*SOURCE RECORDS*

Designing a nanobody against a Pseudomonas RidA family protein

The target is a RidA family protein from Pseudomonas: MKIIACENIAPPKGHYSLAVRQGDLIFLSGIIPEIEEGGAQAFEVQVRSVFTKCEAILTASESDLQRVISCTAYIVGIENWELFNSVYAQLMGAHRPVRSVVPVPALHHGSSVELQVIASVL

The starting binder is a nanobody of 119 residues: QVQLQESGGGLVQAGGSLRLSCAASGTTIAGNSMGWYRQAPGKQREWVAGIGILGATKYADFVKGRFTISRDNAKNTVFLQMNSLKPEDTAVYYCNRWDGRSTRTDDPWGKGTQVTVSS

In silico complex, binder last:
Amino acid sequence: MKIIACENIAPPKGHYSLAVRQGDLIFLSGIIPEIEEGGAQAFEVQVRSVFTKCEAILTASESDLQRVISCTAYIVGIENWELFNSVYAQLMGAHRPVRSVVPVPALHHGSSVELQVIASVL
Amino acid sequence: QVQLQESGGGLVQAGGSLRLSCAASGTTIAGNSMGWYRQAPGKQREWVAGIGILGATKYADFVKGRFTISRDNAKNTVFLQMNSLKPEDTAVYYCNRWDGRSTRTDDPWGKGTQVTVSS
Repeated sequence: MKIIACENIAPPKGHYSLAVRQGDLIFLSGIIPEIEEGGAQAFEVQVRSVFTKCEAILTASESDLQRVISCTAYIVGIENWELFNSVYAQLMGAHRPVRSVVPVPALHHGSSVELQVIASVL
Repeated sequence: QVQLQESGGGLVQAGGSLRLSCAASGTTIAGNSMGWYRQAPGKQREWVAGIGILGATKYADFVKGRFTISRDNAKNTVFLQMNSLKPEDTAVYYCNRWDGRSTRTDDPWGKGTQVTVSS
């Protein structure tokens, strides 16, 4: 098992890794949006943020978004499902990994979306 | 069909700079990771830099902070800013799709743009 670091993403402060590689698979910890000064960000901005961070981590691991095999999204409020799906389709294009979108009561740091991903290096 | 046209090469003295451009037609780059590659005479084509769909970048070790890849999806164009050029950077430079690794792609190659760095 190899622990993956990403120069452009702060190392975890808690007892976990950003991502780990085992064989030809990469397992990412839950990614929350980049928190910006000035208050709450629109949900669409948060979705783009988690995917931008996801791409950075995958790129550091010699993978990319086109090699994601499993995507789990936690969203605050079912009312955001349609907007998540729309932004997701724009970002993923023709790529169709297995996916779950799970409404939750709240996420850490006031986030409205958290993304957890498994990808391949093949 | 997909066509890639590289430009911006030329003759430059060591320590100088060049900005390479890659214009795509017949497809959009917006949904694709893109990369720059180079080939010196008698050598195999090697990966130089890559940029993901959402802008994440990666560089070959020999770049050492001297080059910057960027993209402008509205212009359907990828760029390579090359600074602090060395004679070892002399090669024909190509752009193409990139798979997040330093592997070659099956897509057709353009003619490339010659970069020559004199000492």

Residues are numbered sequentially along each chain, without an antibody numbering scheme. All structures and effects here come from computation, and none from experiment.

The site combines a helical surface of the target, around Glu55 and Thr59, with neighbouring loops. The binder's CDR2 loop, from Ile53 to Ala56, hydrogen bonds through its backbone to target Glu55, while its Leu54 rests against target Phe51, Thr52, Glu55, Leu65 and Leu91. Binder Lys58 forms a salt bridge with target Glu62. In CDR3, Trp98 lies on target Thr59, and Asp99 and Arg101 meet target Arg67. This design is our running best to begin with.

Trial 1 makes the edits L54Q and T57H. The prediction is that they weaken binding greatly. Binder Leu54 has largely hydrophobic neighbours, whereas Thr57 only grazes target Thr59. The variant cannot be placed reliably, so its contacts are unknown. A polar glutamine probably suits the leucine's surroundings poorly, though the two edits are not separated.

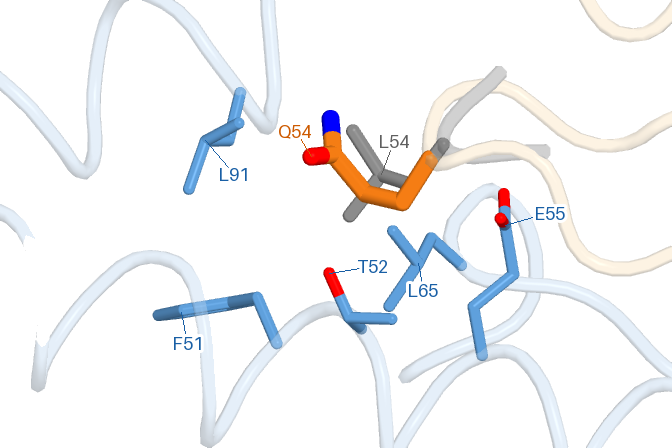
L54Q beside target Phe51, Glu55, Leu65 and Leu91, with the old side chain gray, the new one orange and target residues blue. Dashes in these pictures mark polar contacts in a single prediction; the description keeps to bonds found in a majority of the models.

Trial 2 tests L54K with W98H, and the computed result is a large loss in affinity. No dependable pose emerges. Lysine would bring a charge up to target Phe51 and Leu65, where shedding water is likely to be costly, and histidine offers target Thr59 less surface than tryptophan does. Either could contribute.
==
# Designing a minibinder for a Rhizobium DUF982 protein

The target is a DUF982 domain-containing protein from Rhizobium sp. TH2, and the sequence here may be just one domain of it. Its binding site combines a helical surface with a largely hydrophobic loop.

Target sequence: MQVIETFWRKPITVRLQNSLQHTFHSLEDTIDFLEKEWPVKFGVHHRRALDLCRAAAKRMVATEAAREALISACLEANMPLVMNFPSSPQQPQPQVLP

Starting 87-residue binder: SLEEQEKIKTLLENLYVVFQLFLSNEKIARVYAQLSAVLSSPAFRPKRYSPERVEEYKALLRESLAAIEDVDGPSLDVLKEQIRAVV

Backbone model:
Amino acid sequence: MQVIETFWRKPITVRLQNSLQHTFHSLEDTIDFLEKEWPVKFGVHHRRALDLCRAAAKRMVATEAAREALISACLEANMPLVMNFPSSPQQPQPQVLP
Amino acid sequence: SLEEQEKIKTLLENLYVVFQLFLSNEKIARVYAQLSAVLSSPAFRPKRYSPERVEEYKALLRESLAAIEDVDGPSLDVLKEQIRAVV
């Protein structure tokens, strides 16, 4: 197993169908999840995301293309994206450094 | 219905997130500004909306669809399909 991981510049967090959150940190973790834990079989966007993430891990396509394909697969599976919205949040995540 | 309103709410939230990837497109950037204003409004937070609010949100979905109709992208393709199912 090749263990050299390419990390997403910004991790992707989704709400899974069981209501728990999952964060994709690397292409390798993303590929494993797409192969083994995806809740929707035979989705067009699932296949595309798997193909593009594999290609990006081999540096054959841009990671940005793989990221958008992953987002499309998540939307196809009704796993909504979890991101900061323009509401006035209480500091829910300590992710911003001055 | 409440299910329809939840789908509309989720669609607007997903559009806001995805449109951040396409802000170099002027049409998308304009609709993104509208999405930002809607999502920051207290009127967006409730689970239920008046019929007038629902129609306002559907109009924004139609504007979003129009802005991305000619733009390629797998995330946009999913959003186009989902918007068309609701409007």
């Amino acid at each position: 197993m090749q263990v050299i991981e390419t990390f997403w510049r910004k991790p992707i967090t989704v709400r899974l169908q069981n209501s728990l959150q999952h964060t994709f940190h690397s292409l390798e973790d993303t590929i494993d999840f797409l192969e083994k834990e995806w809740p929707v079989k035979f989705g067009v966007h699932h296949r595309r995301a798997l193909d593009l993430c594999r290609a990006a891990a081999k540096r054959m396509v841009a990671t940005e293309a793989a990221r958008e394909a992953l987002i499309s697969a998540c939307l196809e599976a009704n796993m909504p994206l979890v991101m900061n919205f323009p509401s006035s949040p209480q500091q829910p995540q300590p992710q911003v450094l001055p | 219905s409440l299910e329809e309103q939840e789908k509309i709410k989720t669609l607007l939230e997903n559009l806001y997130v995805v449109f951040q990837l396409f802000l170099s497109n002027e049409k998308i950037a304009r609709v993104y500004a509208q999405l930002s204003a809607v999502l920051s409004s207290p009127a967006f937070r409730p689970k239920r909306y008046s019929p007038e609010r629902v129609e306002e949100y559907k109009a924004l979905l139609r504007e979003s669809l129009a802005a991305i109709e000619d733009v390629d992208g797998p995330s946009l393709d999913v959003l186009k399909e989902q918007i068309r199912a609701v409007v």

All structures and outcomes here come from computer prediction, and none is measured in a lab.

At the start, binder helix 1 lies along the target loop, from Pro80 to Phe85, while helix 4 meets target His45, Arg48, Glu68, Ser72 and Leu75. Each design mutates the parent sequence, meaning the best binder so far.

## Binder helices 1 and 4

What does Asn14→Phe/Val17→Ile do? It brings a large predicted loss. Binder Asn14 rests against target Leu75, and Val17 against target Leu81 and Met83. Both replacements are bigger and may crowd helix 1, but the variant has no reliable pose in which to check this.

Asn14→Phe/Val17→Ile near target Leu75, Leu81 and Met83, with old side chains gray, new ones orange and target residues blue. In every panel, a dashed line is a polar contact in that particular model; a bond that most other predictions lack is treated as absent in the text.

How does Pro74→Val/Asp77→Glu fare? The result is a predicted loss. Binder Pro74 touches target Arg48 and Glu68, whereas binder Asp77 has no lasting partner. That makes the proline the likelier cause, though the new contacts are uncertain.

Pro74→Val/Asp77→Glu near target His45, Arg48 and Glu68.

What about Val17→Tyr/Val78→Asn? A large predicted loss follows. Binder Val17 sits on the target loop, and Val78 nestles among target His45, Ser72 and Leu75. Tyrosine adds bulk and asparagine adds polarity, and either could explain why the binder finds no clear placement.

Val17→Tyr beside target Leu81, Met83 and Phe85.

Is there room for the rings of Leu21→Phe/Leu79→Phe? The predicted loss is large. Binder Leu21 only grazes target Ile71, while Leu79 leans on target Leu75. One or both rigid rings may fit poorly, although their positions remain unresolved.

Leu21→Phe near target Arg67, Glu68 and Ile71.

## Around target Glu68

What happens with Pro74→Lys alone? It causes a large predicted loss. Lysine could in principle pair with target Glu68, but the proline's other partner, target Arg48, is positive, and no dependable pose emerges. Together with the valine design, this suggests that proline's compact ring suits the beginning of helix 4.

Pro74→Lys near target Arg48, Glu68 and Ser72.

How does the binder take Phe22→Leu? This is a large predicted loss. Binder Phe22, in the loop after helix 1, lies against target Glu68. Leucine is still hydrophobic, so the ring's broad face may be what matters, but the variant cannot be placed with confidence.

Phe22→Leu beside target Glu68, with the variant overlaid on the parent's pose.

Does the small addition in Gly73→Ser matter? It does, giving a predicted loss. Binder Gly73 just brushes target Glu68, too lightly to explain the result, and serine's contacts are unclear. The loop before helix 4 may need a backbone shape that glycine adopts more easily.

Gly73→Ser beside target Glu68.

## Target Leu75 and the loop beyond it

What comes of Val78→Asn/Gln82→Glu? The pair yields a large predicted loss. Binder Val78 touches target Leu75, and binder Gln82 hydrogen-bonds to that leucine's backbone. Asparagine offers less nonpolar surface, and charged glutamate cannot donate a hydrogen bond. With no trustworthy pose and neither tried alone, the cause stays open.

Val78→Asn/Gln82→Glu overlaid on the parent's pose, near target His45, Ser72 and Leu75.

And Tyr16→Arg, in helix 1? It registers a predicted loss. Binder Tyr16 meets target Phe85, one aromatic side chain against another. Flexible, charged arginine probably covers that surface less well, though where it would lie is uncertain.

*PROBLEM REQUIREMENTS*
Select the lines from the entries that include the word "family".

*THE COMPLETED TASK*
Designing a nanobody against a Pseudomonas RidA family protein
The target is a RidA family protein from Pseudomonas: MKIIACENIAPPKGHYSLAVRQGDLIFLSGIIPEIEEGGAQAFEVQVRSVFTKCEAILTASESDLQRVISCTAYIVGIENWELFNSVYAQLMGAHRPVRSVVPVPALHHGSSVELQVIASVL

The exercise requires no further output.